(INSTRUCTIONS TO FOLLOW)
Check each line of the data, and copy those where "effect" appears.

(DATA LISTING)
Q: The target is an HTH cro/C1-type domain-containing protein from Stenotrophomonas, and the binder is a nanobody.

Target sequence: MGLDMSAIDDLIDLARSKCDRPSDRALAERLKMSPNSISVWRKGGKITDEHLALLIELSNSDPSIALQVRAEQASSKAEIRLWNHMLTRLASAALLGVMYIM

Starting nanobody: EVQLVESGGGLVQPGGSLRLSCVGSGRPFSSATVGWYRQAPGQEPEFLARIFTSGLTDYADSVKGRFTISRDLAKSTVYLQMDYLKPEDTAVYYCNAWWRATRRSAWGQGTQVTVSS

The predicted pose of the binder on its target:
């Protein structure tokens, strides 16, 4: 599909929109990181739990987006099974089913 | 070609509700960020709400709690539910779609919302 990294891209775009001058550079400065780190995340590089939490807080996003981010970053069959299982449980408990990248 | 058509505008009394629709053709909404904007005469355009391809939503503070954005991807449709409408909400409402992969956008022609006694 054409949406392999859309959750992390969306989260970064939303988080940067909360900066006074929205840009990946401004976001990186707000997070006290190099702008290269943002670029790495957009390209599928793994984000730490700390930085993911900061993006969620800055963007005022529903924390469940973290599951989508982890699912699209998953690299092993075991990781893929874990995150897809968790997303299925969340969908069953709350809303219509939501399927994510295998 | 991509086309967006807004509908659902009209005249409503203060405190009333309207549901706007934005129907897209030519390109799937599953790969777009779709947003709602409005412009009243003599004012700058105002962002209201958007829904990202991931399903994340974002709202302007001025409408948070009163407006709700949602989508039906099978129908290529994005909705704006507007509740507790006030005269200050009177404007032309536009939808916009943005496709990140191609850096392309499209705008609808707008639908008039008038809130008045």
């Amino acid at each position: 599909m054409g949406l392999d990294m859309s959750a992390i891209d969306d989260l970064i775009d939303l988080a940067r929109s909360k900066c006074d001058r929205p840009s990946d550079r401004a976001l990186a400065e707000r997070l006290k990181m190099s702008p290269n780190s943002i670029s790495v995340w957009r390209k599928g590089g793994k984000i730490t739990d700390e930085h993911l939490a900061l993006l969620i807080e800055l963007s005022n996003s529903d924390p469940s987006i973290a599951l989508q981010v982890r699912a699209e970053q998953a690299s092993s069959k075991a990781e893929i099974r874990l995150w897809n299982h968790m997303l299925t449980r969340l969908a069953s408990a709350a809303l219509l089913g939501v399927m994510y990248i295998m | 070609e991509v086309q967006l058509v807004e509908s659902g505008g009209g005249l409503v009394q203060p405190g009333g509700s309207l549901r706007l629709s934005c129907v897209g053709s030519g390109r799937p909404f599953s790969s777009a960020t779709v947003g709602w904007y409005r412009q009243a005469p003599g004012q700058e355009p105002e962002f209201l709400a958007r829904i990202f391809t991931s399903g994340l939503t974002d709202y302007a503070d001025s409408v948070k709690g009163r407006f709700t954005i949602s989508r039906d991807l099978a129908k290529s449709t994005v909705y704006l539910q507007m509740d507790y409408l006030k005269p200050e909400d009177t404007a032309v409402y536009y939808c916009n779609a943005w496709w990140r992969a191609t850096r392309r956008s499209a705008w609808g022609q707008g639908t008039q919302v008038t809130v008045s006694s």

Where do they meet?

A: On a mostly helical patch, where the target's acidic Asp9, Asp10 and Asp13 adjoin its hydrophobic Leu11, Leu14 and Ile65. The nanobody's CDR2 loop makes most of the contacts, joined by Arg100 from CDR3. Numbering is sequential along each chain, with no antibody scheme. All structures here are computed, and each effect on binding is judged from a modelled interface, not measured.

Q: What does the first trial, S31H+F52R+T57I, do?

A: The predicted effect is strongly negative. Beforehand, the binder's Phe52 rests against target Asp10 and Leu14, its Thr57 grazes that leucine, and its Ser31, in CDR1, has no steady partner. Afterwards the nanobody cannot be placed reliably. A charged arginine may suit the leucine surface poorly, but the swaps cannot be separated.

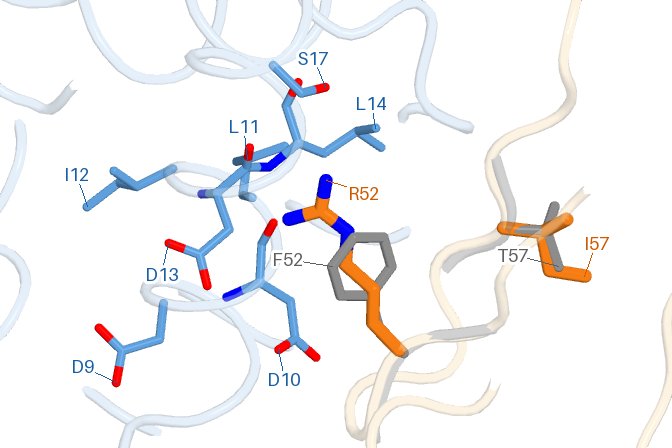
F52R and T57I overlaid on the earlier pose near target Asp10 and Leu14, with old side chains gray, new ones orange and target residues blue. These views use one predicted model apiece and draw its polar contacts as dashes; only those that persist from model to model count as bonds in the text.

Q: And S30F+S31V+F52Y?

(TASK ANSWER)
A: On a mostly helical patch, where the target's acidic Asp9, Asp10 and Asp13 adjoin its hydrophobic Leu11, Leu14 and Ile65. The nanobody's CDR2 loop makes most of the contacts, joined by Arg100 from CDR3. Numbering is sequential along each chain, with no antibody scheme. All structures here are computed, and each effect on binding is judged from a modelled interface, not measured.
A: The predicted effect is strongly negative. Beforehand, the binder's Phe52 rests against target Asp10 and Leu14, its Thr57 grazes that leucine, and its Ser31, in CDR1, has no steady partner. Afterwards the nanobody cannot be placed reliably. A charged arginine may suit the leucine surface poorly, but the swaps cannot be separated.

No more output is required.